I’ve been broken up with twice: Once at eighteeen and once in the not-too-distant past by “He Who Shall Not Be Named” (as my daughters refer to D). Both times it was a complete and utter shock. There was no fighting, no expressions of dissatisfaction, no apparent withdrawal of affection. Just…BOOM…and your perception of the world and your relationship are lying in pieces while you look on in shocked horror.

I recently read the following article and I found that it really touched on a lot of the elements of what made the breakup hard. Of course, it would have been difficult regardless and some things are learned in hindsight, still, these struck a chord with me. For the full article, click here: Breaking Up Tips. Some of the more salient points (The quotes in italics were pulled directly from the article):

  • Don’t drag it out
  • Pick the right time and place. “Don’t wait until the holidays or some special event to ruin someone’s mood. Give  them a little time to deal with things before having to face all of their  friends and family.” (Having had this particular experience, I have to say, it totally sucked and I think about the pain of the breakup everytime the holiday rolls around. Unless something fantastic comes along to replace the horrible memory that happened the day before the holiday, I’m pretty sure it’s forever ruined. To my family that visit from out of town, it was the holiday where I was either in a Xanax haze or near the point of sobbing their entire visit.)

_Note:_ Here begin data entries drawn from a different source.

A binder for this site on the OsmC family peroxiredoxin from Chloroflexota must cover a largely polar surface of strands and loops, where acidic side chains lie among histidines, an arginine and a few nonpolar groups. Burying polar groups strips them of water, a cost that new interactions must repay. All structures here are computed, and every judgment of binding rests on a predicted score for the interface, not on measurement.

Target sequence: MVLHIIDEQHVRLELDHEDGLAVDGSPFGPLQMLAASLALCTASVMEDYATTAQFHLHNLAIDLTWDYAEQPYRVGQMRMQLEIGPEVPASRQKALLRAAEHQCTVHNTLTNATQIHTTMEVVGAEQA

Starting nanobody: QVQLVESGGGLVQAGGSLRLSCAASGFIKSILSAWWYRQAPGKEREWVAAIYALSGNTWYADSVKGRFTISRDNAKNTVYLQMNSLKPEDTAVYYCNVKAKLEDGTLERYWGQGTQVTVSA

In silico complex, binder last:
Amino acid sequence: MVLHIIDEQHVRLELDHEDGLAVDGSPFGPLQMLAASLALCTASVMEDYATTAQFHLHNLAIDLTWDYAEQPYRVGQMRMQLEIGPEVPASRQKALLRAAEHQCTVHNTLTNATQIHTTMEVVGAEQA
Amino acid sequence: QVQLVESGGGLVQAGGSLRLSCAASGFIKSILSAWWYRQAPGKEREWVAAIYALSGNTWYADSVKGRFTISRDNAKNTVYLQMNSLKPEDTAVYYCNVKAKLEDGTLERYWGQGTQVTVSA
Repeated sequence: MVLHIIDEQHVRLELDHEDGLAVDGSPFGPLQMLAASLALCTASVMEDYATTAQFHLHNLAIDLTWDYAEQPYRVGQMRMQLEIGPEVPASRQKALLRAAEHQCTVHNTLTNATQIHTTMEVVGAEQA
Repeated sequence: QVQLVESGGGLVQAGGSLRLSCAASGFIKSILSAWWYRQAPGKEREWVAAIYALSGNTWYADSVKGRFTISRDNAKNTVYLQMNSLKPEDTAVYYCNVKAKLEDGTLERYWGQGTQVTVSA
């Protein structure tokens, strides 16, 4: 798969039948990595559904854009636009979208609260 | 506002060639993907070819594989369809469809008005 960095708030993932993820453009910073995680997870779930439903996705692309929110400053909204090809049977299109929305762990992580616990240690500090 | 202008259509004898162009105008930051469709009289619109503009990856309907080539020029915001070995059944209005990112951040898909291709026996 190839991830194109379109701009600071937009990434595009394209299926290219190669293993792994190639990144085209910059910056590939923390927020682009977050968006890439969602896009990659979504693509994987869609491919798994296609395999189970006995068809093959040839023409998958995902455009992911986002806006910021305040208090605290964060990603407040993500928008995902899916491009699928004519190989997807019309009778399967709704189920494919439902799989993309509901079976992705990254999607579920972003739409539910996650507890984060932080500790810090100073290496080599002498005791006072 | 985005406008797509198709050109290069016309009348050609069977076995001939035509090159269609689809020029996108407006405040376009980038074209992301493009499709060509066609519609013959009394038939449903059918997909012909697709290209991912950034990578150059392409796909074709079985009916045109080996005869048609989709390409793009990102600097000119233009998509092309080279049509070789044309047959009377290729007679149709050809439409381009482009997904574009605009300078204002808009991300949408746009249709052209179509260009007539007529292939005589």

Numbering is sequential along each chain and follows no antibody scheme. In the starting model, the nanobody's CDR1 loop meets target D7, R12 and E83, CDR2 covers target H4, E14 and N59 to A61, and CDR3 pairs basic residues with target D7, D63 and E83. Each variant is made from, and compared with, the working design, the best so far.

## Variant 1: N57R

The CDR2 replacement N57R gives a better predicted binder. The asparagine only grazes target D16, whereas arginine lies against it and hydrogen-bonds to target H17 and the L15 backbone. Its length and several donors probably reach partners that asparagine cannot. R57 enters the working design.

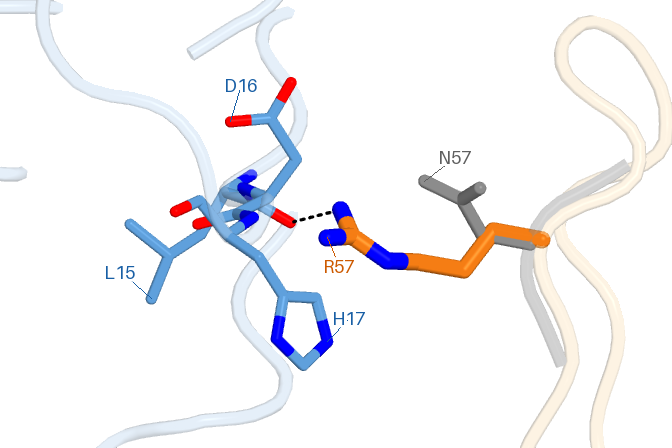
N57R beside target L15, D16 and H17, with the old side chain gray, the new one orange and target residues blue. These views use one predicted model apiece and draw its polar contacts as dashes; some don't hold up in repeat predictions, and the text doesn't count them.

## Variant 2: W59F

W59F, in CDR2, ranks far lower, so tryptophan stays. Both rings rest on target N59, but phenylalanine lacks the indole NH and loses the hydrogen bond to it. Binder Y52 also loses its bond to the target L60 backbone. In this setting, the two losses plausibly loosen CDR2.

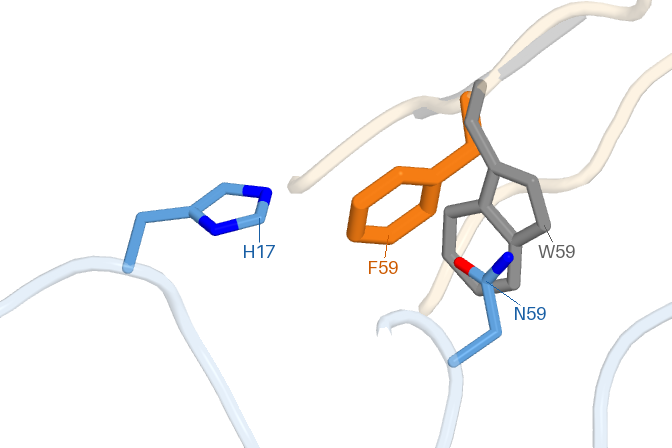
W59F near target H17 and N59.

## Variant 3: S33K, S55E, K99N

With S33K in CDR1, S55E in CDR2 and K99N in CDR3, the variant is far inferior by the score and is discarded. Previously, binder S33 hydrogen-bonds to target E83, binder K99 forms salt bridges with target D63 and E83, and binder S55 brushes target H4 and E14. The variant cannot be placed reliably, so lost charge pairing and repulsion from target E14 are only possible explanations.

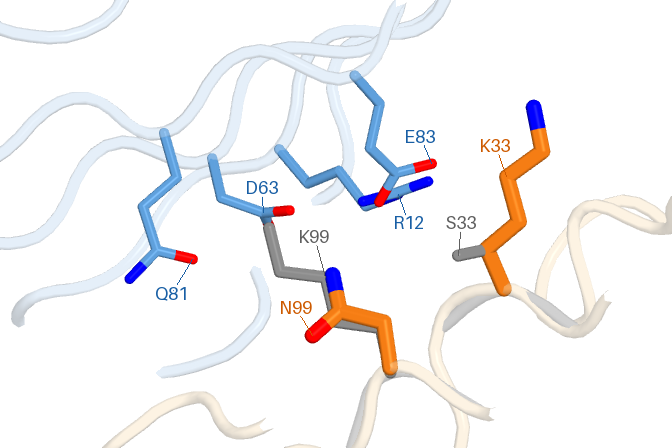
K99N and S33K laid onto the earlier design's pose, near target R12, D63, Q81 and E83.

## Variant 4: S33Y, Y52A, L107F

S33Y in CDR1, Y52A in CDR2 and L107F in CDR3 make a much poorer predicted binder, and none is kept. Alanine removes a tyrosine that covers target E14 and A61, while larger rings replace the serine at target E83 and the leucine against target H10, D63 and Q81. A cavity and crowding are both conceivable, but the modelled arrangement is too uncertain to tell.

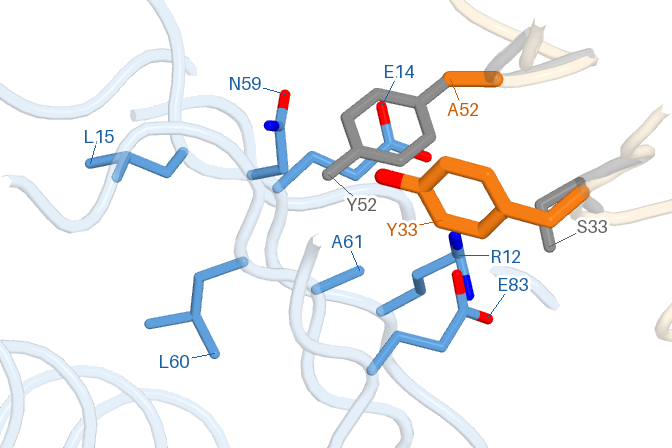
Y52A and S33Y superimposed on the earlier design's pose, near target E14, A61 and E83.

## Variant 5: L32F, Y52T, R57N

  • Give the person a sense of closure. “Sometimes  it’s  clear to both parties that a relationship is headed towards a breakup. In those cases, when the relationship finally does end, there’s  usually  a  sense of closure. Many times, however, the breakup comes as a  complete shock  to the other person. They are left dazed and confused,   as if they were just  hit by a speeding train and left lying on the   tracks. From my experience, it’s  usually the guys who are the culprits in these situations .” (I definitely can relate: It’s hard to find closure when you didn’t see something coming. Much less when it simply didn’t jive at all with everything leading up to the breakup)
  • Space. Give the other person space to sort it out.
  • Move on with your life. I know, you’d love to be friends with them because you really like them (just not as a spouse), but  don’t you realize that they probably still have feelings for you? Don’t you understand that by continuing to interact with them in a close personal manner  you are stirring up their feelings for you and possibly impeding them from wholeheartedly dating other people? If you like them enough  to really try again  and make a serious  relationship work, then give it  your best shot and make it  happen.  Otherwise, please follow the words  of Gloria Gaynor and “Go on now go,  walk out the door, don’t turn  around now, for you’re not welcome  anymore.”  Move on with your life and  let your ex move on too.”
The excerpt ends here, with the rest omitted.